You couldn’t have had the baby anyway b/c Twitter was all wacky. I didn’t sign up for Twitter for nothing!!!!!I like the one of Lucy sitting on Bud and them back to back. Cute kids! It’s too hard to get that many people to look decent in one picture. At least for my family it is. You end up taking the least horrid of all choices. Totally blows.Enjoy your last “still pregnant” weekend!
You guys are so cute! I like the one of Lucy and Bud hugging! He just looks like he is protecting her.So glad you are ok! And glad they let you have a decision in the matter.
You look so great in that sideways one!
Well, I’m glad that you’re OK. And like someone else said, I think it’s nice that they let you make the decision about having the baby. That’s nice. And I’m sure you want her to come on her own if she will. The longer you can wait on that, the better.I think the pictures are pretty good. And don’t take this wrong, but I think you look a LOT like my mother when she was younger. When she was in high school and first married her hair was long like yours and dark and has brown eyes. Anyway, just looks like her old pictures.
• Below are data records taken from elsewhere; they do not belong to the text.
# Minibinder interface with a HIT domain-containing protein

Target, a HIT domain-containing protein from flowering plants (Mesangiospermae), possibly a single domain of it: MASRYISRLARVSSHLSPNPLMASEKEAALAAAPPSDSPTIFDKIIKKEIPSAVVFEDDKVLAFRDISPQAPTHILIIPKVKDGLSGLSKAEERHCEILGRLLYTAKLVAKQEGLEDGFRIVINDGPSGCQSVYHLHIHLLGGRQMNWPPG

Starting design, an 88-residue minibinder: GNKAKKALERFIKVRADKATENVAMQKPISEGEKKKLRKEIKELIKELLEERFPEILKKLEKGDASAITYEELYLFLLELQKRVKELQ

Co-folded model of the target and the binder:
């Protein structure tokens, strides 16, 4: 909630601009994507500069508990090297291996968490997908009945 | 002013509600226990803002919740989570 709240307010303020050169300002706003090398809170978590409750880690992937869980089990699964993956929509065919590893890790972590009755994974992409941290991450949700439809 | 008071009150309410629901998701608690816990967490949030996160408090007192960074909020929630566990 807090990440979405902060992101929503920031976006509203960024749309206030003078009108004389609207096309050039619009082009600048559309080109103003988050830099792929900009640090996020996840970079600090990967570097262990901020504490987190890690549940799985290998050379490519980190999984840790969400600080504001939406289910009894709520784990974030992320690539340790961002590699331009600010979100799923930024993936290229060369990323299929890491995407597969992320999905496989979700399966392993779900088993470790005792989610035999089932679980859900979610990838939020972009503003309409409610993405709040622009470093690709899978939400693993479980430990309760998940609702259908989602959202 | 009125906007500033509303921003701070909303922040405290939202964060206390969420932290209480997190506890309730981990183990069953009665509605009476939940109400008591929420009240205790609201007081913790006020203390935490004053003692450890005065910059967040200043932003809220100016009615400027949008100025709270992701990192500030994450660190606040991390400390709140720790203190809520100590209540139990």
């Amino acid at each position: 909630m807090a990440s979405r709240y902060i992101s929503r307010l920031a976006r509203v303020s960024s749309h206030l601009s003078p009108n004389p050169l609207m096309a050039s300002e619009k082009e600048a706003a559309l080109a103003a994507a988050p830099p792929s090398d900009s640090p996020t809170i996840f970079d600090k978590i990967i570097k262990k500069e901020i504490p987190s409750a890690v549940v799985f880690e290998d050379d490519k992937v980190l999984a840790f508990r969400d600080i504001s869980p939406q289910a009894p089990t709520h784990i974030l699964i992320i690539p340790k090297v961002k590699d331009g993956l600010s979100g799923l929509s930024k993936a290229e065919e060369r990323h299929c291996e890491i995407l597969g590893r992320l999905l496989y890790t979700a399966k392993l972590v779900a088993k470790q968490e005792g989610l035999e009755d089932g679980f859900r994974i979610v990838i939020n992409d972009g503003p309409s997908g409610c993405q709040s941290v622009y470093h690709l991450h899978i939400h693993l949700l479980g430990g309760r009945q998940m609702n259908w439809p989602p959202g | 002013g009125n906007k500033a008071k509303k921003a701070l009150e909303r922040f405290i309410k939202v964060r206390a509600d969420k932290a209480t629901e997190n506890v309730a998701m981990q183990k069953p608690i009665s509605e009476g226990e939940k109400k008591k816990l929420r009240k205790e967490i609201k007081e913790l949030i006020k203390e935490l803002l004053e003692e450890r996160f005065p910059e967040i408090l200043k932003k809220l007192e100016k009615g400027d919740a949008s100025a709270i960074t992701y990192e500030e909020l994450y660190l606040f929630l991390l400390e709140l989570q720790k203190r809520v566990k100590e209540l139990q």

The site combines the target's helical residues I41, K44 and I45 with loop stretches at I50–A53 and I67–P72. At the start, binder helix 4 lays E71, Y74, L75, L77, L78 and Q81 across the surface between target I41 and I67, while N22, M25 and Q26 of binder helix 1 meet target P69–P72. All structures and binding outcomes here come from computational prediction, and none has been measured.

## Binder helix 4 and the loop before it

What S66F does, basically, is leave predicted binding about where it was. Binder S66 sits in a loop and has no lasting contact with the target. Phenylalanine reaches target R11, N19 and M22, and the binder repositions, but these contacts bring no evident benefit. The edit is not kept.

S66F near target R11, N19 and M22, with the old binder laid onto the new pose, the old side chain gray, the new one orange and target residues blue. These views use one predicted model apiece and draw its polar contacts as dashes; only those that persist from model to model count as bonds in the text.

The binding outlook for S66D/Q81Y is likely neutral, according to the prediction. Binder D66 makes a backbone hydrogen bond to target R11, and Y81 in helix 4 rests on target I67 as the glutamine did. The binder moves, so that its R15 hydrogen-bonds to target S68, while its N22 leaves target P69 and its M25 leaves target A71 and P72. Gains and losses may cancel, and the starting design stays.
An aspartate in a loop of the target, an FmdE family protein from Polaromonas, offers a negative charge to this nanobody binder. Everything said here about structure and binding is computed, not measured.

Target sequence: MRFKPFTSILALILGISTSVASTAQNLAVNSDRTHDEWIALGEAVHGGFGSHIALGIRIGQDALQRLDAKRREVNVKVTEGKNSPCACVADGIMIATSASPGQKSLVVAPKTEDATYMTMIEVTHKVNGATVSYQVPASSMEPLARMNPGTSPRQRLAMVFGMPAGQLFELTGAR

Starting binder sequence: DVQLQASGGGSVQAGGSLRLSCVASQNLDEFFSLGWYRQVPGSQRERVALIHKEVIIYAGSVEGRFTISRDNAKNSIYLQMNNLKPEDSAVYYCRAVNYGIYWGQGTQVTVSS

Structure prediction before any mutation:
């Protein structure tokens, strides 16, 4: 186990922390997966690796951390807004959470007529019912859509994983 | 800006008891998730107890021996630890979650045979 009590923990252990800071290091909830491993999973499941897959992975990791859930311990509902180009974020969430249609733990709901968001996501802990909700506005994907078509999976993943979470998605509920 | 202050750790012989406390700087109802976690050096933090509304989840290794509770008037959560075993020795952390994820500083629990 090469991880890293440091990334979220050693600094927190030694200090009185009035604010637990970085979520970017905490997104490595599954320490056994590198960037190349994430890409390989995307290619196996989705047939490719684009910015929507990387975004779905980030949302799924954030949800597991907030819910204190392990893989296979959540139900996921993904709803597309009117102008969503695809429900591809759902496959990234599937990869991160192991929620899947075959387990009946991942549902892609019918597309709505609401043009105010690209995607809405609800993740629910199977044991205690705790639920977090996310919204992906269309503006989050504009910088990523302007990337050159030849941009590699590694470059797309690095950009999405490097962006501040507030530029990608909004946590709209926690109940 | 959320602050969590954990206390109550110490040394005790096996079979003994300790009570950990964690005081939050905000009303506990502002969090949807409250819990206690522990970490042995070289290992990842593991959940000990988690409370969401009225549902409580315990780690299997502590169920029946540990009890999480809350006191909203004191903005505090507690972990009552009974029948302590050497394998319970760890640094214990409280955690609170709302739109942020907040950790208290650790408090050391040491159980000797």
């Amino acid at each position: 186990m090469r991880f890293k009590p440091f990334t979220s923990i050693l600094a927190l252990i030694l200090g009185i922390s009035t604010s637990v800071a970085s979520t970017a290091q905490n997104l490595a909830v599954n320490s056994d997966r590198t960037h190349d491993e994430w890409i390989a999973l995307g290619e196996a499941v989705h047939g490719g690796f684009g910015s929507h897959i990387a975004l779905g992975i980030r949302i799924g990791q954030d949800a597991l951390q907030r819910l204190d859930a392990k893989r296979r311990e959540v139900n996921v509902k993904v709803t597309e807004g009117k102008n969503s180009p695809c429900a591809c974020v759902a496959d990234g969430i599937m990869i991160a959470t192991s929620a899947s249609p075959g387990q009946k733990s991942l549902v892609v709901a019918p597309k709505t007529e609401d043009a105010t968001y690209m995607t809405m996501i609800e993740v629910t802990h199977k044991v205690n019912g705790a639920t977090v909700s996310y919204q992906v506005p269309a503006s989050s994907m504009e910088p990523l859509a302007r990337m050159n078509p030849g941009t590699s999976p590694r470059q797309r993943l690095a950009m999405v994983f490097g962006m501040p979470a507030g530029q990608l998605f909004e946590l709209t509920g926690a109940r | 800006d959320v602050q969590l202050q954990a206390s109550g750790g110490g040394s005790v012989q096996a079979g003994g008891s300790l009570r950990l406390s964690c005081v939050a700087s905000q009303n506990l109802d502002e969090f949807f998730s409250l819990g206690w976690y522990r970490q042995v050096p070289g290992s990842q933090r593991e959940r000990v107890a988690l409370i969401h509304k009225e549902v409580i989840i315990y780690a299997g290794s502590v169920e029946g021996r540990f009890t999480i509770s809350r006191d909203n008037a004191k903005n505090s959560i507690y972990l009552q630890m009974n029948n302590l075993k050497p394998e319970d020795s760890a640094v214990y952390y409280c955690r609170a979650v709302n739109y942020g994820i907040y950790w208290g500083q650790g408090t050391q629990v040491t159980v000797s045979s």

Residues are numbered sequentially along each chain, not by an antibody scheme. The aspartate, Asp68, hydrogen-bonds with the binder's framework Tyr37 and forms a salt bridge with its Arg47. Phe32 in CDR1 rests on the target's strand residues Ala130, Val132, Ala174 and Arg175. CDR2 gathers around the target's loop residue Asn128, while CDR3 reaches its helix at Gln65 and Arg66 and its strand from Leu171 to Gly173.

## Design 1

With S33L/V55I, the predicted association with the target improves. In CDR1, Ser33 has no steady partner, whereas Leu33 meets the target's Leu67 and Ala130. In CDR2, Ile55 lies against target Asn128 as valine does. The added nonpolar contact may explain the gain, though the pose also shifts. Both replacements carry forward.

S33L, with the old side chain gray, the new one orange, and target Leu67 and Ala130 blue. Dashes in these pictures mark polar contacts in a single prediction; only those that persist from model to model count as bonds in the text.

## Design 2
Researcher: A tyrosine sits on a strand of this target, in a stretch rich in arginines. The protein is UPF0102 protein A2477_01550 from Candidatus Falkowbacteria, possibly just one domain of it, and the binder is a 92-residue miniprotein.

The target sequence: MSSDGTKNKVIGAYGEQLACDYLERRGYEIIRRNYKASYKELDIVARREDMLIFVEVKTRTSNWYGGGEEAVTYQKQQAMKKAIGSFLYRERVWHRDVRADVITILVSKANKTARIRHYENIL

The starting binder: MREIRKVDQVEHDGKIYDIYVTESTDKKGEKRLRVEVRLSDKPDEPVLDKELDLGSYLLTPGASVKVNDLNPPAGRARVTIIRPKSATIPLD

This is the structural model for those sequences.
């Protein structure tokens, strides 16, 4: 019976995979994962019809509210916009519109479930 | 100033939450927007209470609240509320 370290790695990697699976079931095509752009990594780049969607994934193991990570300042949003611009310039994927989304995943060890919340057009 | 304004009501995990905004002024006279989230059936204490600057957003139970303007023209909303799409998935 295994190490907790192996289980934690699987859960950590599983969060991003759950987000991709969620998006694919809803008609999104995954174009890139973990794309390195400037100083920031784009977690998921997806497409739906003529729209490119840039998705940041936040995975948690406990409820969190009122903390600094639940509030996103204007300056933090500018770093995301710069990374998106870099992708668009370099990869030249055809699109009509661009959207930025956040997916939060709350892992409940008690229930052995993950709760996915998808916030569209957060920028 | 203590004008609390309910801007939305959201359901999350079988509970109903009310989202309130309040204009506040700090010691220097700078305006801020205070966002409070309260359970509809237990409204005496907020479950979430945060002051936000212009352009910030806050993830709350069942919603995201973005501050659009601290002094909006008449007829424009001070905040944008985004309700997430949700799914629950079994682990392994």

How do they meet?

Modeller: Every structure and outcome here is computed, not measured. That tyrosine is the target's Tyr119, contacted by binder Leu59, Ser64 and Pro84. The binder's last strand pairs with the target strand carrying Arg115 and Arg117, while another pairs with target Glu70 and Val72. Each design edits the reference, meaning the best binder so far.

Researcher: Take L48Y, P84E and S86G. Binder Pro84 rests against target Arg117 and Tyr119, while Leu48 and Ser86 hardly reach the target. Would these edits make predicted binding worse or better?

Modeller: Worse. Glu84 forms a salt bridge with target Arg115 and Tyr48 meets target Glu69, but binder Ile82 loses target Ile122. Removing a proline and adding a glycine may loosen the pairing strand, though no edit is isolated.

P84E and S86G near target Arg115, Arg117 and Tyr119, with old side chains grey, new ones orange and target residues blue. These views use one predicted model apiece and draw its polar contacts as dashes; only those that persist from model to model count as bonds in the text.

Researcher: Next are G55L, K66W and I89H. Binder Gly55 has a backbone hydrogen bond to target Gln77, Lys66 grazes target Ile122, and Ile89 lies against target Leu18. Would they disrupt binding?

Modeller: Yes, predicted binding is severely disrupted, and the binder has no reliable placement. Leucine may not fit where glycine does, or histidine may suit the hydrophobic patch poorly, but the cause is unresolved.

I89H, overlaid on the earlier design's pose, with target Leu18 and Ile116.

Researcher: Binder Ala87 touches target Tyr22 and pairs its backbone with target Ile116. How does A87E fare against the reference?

But that’s cool, because my mom is beautiful! And so are you!
You poor thing!I remember one Christmas when the best picture was the one with The Boy sticking out his tongue. That was an AWESOME photo!You know, when I was pregnant with The Baby I went into the hospital to get something minor checked on at 36 weeks and it turned out that I was in labour and I actually argued about it with the doctor and then burst into terrified tears. Ha!
Happy to hear that everything is alright. I’m checking this thing religiously, so you’d better be posting on that last push, woman!Also – the pix are cute!!!
I think the pictures are cute! And I’m glad you’re doing okay. Falling is scary!
Glad you’re ok and that the doctor told you to go home and rest. Just a couple more days. :)LOVE the pics. Isn’t it a nightmare taking kids for pics? argh.
I like the sideways one, too. Email me your address so that I can send you a non-PIF package of some sort….! IF I get my act together that is!I’m so effing psyched!caquincy at yahoo dot com
Tomorrow’s the day, right??I am so excited for you. AND I can’t log in to Twitter for some reason. I keep wondering if maybe you’ve gone into labor already and I have no idea and it’s all Twitter’s fault.
Pingback: Thoughts on Twin Pregnancy–Week 32 (Thirty! Two!) « Incubation Nation
Gah, everyone is such babies here! Was it too painful for Ed to SMILE?!